The tears came faster than he could hide them. He wiped his cheek with the back of his hand, hoping to conceal the gesture, but the midwives exchanged knowing smiles, and the woman released a soft laugh that trembled with affection.
The baby's thin cry rose into the air, sharp and small but undeniably alive.
The man laughed in return, nerves and joy clashing in the sound.
"He looks like you," he murmured, searching his wife's eyes as if to steady himself. "Thank the heavens for that."
Her smile turned playful, despite her exhaustion.
"Oh? And what's wrong with looking like you?"
"I just hope he doesn't inherit your temper," he replied, leaning back slightly as if bracing for retaliation. "Two of you in one household… I'm not sure the village would survive."
The midwives burst into quiet laughter, and the woman gave him a look that was half a glare, half a smile, the kind that spoke of years shared and countless emotions exchanged without words.
The baby whimpered again, a small, searching sound, and the father extended a finger. The newborn's tiny hand closed around it with surprising strength.
"A fighter already," the man whispered, his voice barely audible.
"Or a blacksmith like his father," the woman answered gently, brushing her fingers over the baby's cheek with a tenderness that made the room feel warmer.
A lull settled over them, soft and expectant, until one of the midwives cleared her throat.
"So… have you chosen a name?"
The question drifted into the room like a spark, quiet but heavy.The parents glanced at each other, their eyes carrying exhaustion, love, fear, hope—all mixed together so seamlessly that words seemed inadequate. The woman lowered her eyes to her son, tracing the tiny line of his jaw as if the name were hidden somewhere on his skin.
Then she breathed it.
"Azem."
The newborn suddenly let out a loud, piercing cry, as if the name had struck some invisible chord inside him.
The midwives laughed. The father blinked in surprise, then a wide, helpless grin spread across his face.
"I'll take that as a yes," he said, shaking his head with a joy that seemed too big for his frame. "Azem… that's your name, little one."
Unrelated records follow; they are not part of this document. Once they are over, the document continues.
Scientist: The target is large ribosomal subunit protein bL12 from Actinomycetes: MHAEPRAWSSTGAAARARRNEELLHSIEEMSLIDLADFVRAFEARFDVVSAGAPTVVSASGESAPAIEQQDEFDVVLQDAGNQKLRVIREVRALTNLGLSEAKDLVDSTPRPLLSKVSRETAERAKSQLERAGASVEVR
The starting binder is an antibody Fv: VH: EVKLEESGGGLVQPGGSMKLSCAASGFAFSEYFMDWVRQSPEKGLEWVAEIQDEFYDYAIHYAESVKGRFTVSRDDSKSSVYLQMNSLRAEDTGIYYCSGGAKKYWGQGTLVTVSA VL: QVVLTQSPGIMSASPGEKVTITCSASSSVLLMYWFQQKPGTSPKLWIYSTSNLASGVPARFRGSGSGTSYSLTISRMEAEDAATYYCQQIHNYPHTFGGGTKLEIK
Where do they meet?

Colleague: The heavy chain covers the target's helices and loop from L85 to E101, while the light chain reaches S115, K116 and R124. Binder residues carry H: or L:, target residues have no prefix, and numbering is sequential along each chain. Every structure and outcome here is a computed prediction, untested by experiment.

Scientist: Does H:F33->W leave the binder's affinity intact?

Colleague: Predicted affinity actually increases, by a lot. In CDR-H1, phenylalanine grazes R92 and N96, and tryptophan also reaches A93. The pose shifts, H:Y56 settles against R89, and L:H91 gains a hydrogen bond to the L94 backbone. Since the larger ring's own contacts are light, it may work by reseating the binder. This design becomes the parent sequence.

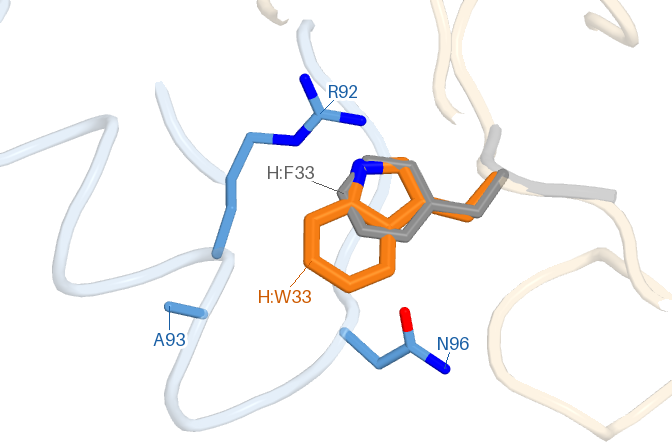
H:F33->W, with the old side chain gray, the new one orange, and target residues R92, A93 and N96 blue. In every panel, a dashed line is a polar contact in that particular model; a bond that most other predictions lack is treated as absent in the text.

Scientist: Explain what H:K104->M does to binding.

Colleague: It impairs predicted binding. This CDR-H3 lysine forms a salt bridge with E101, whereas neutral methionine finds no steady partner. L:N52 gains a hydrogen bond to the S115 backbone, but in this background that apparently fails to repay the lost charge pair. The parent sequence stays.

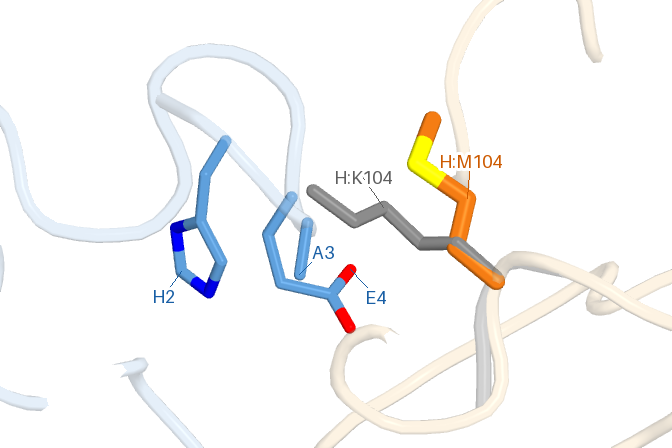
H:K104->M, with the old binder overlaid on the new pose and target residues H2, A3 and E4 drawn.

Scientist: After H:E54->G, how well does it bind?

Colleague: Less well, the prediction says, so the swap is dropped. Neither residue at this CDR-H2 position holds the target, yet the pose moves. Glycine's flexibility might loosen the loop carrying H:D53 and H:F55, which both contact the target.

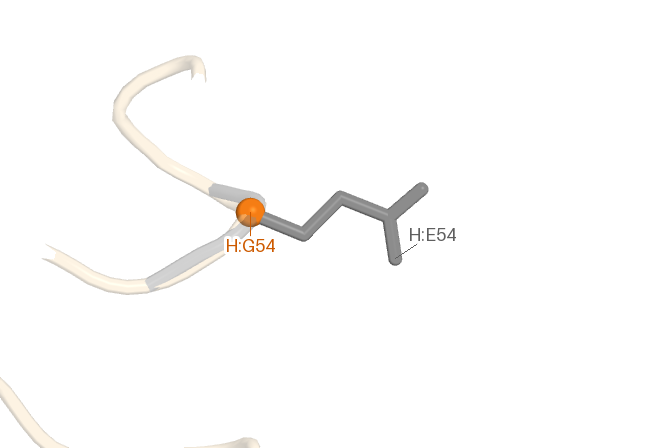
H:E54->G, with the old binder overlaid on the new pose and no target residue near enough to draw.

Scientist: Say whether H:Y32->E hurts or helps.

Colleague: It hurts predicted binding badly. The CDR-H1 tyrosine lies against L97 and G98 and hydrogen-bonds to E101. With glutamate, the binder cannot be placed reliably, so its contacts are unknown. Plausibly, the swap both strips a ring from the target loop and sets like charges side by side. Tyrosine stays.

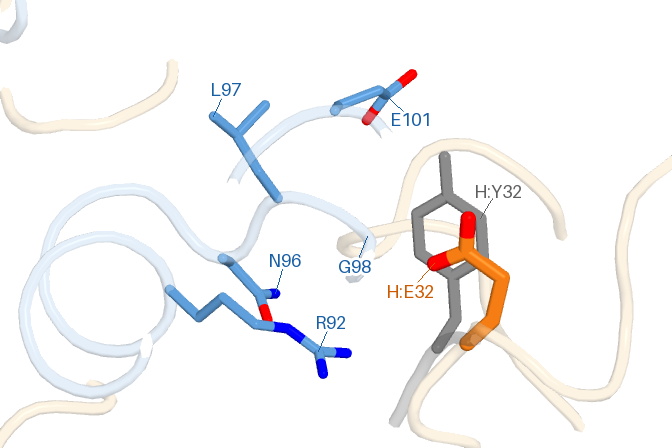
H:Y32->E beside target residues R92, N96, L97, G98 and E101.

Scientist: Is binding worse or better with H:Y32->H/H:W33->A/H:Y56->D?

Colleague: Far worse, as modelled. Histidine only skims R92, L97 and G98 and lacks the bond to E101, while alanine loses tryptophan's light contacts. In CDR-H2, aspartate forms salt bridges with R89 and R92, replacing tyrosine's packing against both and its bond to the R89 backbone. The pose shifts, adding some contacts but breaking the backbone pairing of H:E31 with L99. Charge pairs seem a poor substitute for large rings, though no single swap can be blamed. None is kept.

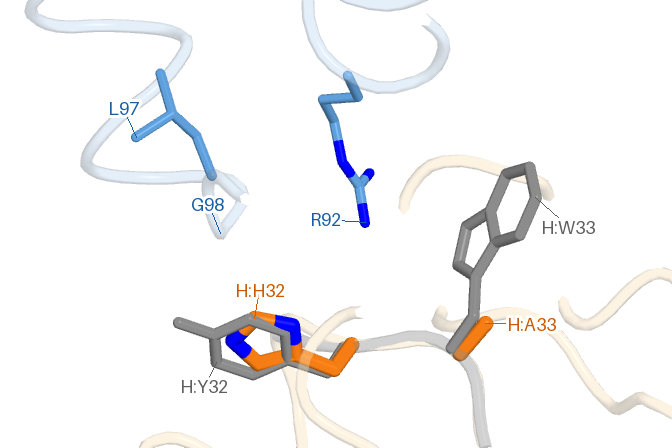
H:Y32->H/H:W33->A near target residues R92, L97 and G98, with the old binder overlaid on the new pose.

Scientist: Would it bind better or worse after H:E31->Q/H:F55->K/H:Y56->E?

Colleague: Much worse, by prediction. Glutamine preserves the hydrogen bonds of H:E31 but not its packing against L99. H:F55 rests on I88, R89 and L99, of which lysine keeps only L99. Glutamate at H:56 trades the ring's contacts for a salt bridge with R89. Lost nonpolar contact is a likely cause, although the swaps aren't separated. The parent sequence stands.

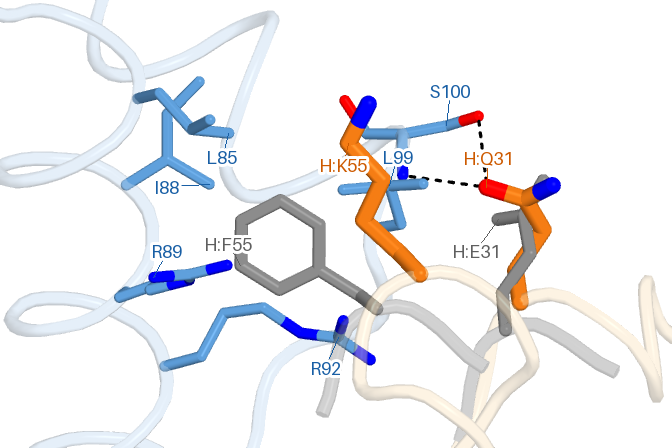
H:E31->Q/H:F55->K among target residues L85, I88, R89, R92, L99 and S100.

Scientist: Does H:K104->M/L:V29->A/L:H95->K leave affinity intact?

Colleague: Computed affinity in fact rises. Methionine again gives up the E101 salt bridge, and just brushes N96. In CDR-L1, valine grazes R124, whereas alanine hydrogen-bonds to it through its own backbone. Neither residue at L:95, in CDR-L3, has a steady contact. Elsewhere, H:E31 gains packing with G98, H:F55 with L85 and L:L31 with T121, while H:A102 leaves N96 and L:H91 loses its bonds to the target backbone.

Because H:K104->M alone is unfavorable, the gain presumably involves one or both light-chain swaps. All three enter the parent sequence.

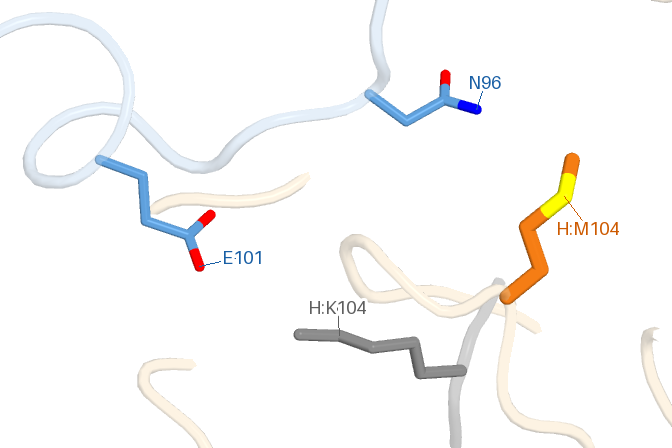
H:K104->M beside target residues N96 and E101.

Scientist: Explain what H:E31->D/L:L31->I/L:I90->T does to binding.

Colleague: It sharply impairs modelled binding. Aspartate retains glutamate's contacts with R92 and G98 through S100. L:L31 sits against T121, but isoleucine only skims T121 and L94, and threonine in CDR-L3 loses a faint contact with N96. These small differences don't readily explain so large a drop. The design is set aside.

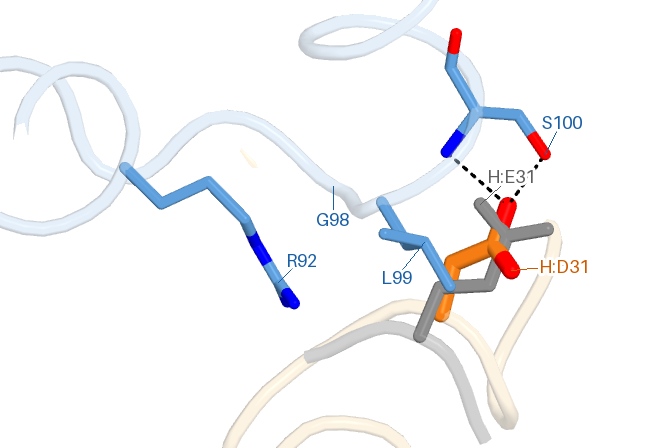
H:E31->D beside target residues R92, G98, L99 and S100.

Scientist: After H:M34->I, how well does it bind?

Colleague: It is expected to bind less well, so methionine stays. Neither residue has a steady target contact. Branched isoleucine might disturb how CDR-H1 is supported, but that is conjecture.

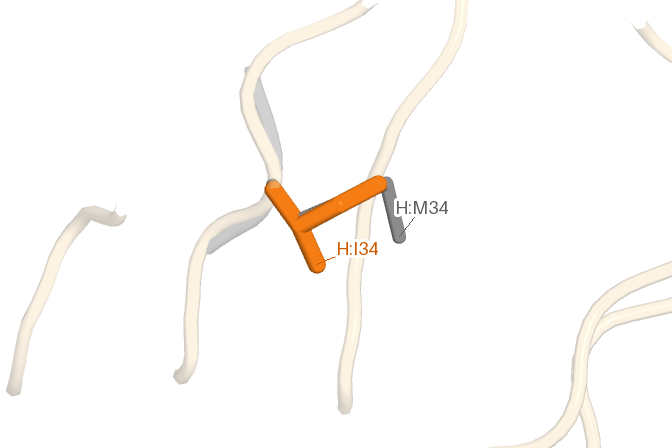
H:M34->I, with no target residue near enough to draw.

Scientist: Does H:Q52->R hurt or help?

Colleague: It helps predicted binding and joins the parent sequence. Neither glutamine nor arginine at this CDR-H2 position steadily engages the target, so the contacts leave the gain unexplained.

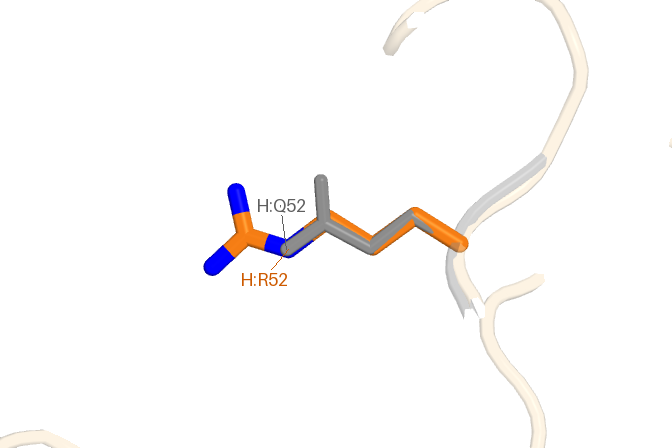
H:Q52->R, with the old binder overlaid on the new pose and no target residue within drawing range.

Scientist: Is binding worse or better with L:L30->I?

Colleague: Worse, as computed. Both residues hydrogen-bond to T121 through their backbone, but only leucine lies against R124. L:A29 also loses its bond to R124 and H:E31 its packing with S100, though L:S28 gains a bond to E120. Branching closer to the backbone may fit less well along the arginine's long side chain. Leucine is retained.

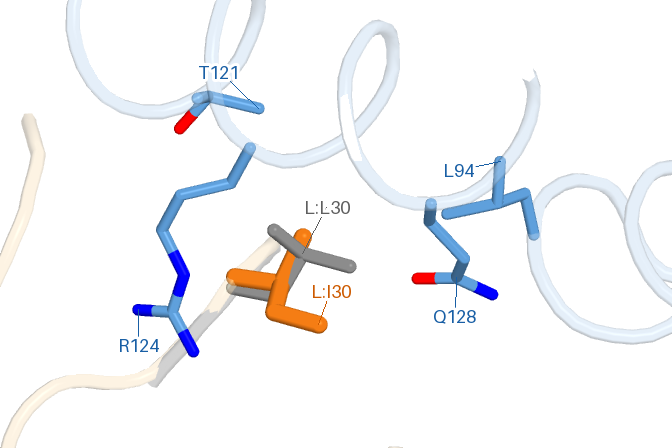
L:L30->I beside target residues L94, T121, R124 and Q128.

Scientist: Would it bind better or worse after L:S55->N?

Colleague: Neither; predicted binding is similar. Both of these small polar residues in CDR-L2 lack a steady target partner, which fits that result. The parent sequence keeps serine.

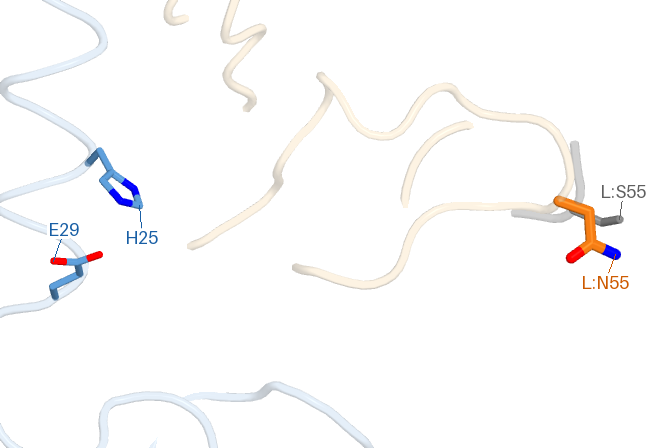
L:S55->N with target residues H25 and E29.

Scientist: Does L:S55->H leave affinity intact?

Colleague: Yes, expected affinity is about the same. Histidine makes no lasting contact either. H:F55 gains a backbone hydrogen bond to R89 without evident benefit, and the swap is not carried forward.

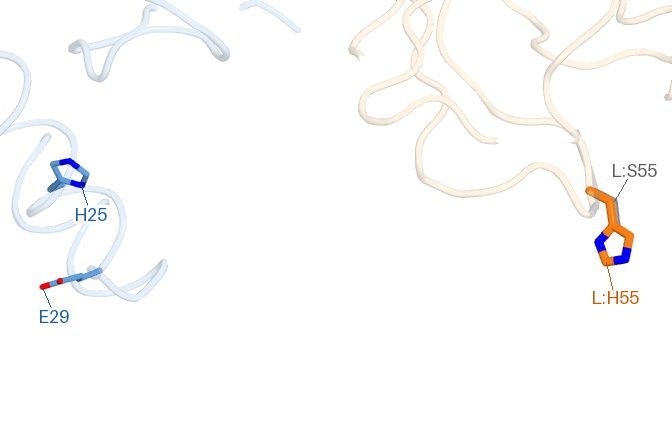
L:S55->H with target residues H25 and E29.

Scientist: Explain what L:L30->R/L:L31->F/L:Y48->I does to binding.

The woman repeated it softly, as though sealing it into the air itself.
"Azem… my little Azem…"
In the far corner of the room, unnoticed by any human eye, the azure soul hovered, motionless, absorbing every breath, every sound, every flicker of warmth. It did not understand the meaning of the name, nor the words, nor the fragile thread of love that connected these people so effortlessly. Yet something held it there, something deeper than memory, something ancient and instinctive that forbade it from slipping away.
It remained suspended above them, a silent witness tied to the newborn's faint heartbeat.
And though it could not yet grasp why, some part of it seemed to know that it would not leave him.Not tomorrow.Not next month.Not for fourteen long years.